Il y a des centaines de milliers d’Américains qui s’identifient comme Cherokee ou prétendent avoir un ancêtre Cherokee, et trouver des preuves peut être difficile.
Déterminer quel registre de recensement tribal – par exemple, le Dawes Roll ou le Baker Roll de 1924 utilisé par la Nation Cherokee d’Oklahoma et la Bande orientale des Indiens Cherokee, respectivement, pour l’inscription – nécessite une connaissance spécifique de l’ancêtre en question. Même si le Dawes Roll contient un grand nombre de données sur les anciens inscrits, comme l’a dit McKalee Steen, membre de la tribu de la Nation Cherokee d’Oklahoma, à l’un d’entre nous (Tsosie), « beaucoup de gens avaient trop peur pour le signer ». Ceux qui ont refusé de s’inscrire volontairement ont finalement été contraints ou forcés contre leur gré à signer, selon Twila Barnes, citoyenne et généalogiste de la Nation Cherokee d’Oklahoma. Au cours des années suivantes, des politiques d’assimilation sévères et des incohérences dans la documentation fédérale du statut racial ont conduit de nombreux Cherokees à se dissocier de leur affiliation tribale antérieure. Les implications de cette situation ont duré jusqu’au milieu du 20e siècle en Oklahoma, où le sénateur Warren a été élevé.

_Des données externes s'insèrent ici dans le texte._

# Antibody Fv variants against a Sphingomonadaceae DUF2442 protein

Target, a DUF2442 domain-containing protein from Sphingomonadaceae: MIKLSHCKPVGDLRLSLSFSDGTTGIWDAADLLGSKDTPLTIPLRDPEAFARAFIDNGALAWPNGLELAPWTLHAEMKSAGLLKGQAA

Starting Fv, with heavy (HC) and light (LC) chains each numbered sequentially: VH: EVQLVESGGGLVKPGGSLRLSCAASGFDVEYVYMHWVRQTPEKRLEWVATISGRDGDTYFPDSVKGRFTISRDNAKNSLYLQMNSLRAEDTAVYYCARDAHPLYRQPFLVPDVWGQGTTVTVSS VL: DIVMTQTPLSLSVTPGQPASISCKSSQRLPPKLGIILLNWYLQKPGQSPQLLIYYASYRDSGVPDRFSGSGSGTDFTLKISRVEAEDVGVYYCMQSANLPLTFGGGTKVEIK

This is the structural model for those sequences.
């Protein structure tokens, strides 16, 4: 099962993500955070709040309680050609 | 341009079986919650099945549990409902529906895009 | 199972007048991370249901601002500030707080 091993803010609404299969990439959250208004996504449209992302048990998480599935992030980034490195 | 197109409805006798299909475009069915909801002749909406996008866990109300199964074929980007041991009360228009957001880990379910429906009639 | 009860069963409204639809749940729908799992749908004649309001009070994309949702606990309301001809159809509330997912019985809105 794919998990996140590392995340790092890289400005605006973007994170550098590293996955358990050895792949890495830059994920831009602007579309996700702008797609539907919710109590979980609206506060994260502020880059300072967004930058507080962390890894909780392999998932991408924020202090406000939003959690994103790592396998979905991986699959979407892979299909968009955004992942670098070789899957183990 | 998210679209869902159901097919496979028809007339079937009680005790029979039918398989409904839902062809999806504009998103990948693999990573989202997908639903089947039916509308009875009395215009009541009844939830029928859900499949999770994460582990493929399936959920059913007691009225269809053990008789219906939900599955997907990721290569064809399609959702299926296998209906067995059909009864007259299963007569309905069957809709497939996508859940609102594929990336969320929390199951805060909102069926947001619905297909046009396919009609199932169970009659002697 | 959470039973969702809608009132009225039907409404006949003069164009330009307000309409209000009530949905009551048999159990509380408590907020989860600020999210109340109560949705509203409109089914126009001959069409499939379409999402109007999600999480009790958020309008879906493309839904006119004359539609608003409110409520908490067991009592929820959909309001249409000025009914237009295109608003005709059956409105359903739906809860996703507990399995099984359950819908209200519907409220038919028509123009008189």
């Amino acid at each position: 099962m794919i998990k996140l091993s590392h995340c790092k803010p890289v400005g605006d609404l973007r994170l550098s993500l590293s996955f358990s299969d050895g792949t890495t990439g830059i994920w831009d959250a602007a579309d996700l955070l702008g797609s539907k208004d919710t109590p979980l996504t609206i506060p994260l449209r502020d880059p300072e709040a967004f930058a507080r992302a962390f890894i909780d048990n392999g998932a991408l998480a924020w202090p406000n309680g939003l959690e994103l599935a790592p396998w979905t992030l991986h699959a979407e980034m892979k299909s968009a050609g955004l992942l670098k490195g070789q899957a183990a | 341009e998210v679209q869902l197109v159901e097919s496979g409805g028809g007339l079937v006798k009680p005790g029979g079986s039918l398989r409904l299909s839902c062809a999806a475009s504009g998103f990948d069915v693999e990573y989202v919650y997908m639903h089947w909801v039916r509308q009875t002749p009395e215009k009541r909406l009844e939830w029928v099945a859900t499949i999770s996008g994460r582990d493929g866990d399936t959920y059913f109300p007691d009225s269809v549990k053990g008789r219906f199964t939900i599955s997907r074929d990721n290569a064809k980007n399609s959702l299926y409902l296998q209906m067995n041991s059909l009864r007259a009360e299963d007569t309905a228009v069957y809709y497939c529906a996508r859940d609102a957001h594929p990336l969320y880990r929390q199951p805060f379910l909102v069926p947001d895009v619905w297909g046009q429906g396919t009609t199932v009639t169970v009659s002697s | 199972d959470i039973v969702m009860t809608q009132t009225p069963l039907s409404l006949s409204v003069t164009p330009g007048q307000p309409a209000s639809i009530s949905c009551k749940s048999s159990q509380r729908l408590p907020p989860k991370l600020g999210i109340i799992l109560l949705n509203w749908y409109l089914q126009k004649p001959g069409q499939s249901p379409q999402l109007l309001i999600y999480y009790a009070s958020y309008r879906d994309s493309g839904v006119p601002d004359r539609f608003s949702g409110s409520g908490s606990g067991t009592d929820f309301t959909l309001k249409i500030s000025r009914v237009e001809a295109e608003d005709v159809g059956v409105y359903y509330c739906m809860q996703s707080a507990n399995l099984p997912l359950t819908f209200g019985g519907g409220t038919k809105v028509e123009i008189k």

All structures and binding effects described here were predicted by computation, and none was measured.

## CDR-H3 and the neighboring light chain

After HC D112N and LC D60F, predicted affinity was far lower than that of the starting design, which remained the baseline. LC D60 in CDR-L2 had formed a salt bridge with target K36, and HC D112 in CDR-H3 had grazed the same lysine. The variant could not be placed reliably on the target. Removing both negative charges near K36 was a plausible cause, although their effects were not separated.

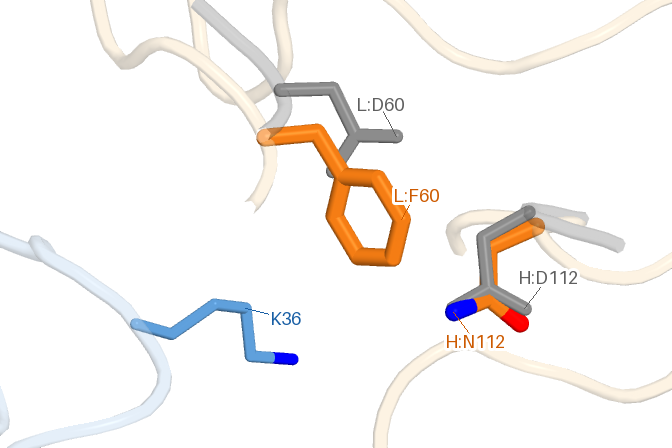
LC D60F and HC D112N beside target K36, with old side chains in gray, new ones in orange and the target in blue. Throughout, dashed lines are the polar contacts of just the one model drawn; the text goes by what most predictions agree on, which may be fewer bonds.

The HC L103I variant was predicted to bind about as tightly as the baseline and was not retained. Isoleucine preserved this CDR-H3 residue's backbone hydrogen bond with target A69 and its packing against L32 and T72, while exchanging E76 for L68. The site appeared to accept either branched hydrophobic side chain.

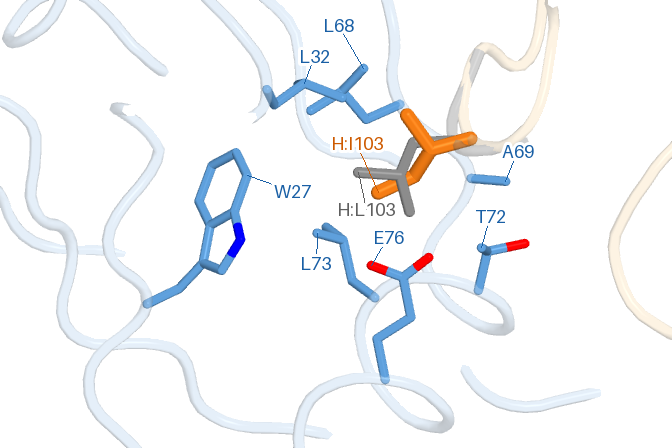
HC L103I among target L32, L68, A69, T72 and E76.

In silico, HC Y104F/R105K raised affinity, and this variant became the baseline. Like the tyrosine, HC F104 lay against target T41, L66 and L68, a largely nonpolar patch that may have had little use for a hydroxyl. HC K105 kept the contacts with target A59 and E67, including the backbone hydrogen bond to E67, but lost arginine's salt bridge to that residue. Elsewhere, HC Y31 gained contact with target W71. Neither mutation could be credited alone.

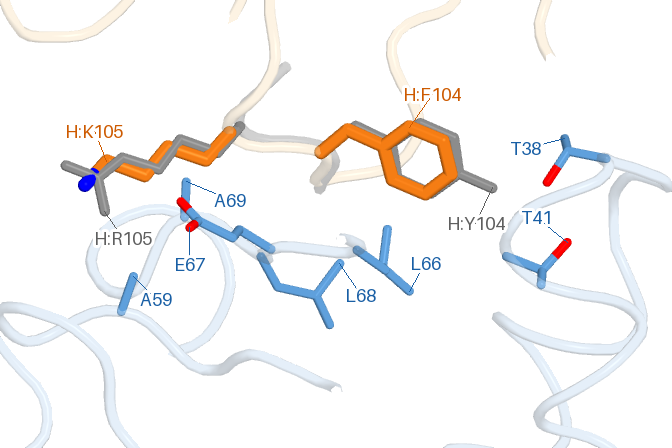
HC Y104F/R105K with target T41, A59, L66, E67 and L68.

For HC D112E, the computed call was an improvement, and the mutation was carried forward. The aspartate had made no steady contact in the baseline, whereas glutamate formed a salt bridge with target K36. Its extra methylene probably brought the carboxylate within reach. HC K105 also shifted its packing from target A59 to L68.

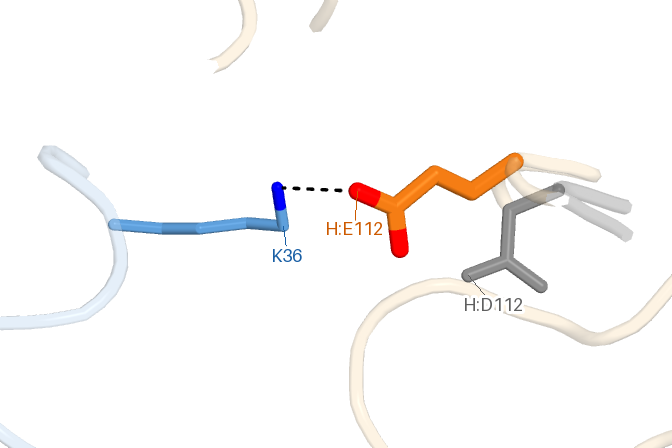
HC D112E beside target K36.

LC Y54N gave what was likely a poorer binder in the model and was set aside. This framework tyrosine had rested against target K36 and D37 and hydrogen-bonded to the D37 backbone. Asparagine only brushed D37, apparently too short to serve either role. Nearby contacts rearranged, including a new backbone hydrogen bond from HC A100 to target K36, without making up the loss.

Pendant tout cela, Warren a déclaré qu’elle comprend la « distinction entre la citoyenneté et l’ascendance » et qu’elle ne cherche pas à s’inscrire dans la tribu de la Nation Cherokee d’Oklahoma. Malgré les réactions négatives des Amérindiens, elle défend toujours sa décision de publier les résultats de ses tests ADN. Sa réponse, « J’ai une élection », et son appel immédiat à un pari avec le président Trump éclairent ses motifs politiques en essayant de démontrer une ascendance amérindienne.
Nos préoccupations concernant l’ascendance ADN
De notre point de vue, Warren a pris une histoire complexe et nuisible de la quantification du sang « indien » – un système que nous voyons comme destiné à diluer notre existence – et l’a réduit à un stratagème politique. En tant que tel, nous voyons finalement que le test a pour but son propre gain politique.
En fait, nous souhaitons être exclus de toute conversation qui associe l’ascendance ADN à l’identité indigène ou amérindienne. Et la distinction est importante – « Amérindien » n’est pas seulement un terme ethnique mais c’est une désignation culturelle et politique. La souveraineté tribale, la capacité à s’autogouverner, est construite sur une relation spéciale de nation à nation avec le gouvernement fédéral et requiert la capacité de déterminer la citoyenneté. Faire en sorte que celle-ci soit réifiée biologiquement et réduite à des biomarqueurs issus d’une large définition des peuples indigènes qui ont chacun leur propre histoire, c’est menacer le statut souverain même qui permet les modes de vie culturels et traditionnels des Amérindiens.
Cet article a été mis à jour le 25 octobre pour préciser que la signature du Dawes Roll a été imposée par la force.